PTS gençliğinin kurduğu örgütler, kamusal eğitimi, işçiler ve öğrencilerin güç birliğini, örgütlenmesini ve mücadele eden öğrencilerin örgütlerini (hizmet kuruluşu modelinin aksine) net bir antikapitalist perspektiften desteklemektedir. Kongrede söz alıp konuşan öğrenci delegelerden ve aynı zamanda üniversite öğrencilerinin dinamizminden etkilendik. Üniversitelerdeki delegelerimiz PTS’in genç kadrolarının önemli bir rol oynadığı ve hem Buenos Aires’te hem de diğer eyaletlerde örgüt kurduğu üniversite mücadelesindeki gelişmeler hakkında bilgi verdi. Bu yüzden partinin bu önemli kesimini ülke çapında merkezileştirmek ve güçlendirmek icin ülke çapında bir üniversite örgütünün kurulmasına karar verildi.

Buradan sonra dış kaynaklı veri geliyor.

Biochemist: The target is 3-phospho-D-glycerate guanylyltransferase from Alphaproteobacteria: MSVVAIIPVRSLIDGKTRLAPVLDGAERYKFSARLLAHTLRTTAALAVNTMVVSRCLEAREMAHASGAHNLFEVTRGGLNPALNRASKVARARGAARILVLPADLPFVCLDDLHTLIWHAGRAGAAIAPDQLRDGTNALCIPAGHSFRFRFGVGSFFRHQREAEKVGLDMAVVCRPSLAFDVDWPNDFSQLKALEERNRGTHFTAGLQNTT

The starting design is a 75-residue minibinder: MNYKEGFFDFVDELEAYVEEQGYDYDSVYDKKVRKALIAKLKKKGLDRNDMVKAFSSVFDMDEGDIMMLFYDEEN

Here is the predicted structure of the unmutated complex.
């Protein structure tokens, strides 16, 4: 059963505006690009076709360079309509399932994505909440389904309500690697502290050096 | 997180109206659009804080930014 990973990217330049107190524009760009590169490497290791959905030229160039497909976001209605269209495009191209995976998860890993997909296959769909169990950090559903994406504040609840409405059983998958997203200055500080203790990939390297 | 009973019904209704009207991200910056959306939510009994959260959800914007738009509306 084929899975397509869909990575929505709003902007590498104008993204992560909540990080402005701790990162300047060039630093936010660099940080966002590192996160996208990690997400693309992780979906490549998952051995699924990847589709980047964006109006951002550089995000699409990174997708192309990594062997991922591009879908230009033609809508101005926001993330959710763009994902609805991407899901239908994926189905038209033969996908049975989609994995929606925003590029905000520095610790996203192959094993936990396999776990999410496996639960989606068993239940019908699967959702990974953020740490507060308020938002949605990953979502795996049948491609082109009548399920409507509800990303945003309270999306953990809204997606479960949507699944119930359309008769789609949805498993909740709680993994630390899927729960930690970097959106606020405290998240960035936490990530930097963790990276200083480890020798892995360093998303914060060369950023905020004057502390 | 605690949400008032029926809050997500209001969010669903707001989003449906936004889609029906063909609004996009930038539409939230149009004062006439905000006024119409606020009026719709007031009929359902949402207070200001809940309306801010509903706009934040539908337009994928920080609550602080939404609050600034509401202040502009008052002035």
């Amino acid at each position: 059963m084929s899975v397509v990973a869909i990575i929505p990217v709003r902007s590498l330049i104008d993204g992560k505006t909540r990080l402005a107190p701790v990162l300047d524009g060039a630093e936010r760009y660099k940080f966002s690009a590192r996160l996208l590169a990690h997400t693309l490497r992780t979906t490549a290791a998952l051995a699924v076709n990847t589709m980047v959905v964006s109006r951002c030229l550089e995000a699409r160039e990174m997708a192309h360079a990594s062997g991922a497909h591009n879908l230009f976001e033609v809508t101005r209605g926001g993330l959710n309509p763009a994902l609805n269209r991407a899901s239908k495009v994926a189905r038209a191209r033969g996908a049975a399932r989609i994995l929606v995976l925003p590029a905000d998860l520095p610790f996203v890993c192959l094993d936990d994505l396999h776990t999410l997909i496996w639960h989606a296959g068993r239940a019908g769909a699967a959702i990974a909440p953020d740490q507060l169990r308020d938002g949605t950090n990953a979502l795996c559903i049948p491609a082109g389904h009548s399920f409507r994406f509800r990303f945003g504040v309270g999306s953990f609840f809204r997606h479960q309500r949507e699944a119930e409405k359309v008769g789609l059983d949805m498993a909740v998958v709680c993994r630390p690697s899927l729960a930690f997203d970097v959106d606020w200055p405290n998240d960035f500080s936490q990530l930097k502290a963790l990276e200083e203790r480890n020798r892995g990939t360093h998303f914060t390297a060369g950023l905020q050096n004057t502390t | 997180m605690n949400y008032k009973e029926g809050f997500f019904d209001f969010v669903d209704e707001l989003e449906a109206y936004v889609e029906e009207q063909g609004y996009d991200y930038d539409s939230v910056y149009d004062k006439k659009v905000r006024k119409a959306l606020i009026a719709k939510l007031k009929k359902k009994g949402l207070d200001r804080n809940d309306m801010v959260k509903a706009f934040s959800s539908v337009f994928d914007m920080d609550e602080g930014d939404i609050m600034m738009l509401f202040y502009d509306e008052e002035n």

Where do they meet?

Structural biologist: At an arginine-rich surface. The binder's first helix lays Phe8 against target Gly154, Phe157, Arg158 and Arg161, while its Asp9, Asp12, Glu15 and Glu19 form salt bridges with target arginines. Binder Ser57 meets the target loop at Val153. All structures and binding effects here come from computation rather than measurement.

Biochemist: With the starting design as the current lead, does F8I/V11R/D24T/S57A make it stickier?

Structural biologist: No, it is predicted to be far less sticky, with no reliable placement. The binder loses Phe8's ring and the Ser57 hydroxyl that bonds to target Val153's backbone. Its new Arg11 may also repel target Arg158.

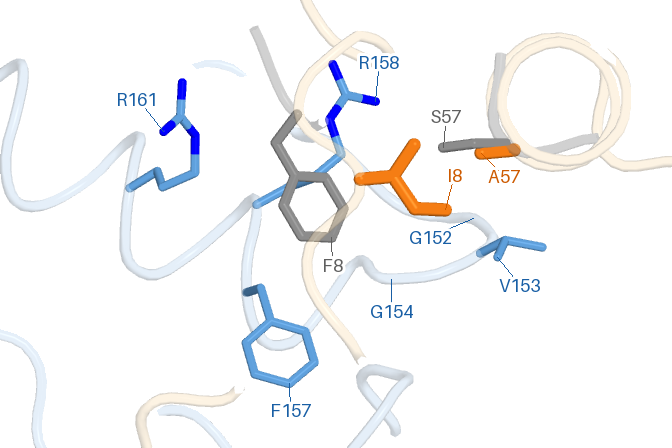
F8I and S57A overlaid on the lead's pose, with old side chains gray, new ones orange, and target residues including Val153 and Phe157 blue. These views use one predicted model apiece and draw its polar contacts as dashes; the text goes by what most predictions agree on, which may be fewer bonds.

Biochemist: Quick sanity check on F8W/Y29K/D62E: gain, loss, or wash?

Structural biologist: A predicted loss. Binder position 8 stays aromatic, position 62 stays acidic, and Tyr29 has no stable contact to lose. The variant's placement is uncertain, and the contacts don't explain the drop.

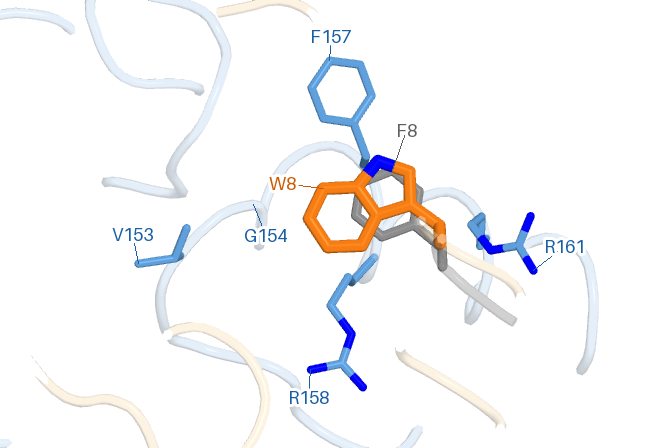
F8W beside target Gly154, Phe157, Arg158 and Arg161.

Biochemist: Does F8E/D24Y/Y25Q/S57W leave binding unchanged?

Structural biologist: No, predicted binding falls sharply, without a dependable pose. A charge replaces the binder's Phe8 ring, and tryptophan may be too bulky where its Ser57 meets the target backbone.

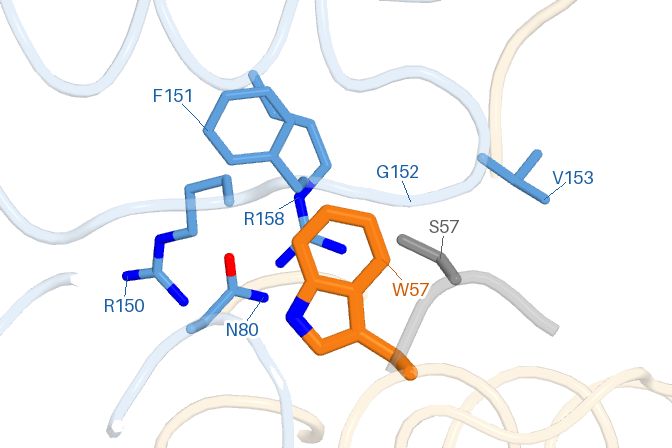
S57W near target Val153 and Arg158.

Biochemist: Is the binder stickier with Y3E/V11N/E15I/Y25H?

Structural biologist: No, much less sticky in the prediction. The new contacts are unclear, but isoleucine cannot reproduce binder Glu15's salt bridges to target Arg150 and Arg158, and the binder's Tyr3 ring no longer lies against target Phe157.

PTS bütün ülkede yaklaşık 100 adet işçi derneği ve kulüpler kurdu ve bunu diğer şehirlerde ve yerleşim yerlerinde de yapmayı planlıyor. Lakin bu derneklerin işleyişi stratejik önem arz eden işçilerin ve öğrencilerin örgütlenmesini oy avcılığına feda eden mahalle militanlığına teşvik etmek değildir. Bu sebeple 15. kongre gerek LID projesinin gerekse grupların kalkınmasının bu lokaller ile bağlantılı bir şekilde ilerlemesinde karar kıldı. Mangal partilerinde, kutlamalarda, sunumlarda ve buluşmalarda çeşitli fabrikalardan ve sendikalardan yoldaşlar, öğrenciler ve Ekmek ve Güller aktivistleri bir araya gelip fikir alışverişinde bulunuyorlar, birbirlerine siyasi olarak etki ediyorlar ve sorunları ve imkanları tartışıyorlar. Bu bakımdan kongre, başka işçileri örgütlemekle uğraşan işçileri ve yoldaşları daha ön plana çıkarmış durumda. Öğrenci ve kadın hareketinde de durum bu şekilde.
Tartışmanın son konusu, LID’deki ve aylık sol dergi olan Solun Fikirleri’ndeki (Ideas de Izquierda) özel makalelerin, Sosyalist Düşünce Enstitüsü (IPS) ve Lev Troçki Araştırma ve Yayın Merkezi (CEIP) tarafından yayınlanan kitap ve broşürlerin, TvPTS’nin görsel işitsel programının ve Marksizm kurslarının ideolojik mücadeledeki yeriydi. Yeni üyelerin burjuva sınıfina karşı verilen mücadeleyi güçlendirmek amacıyla devrimci Marksizmin teorik araçları üzerine eğitilmesi mevcut üyelerin buna zaman ve emek harcamasını gerekli kılıyor.
Fredy Lizarrague PTS’in ülke çapındaki liderlerinden biridir.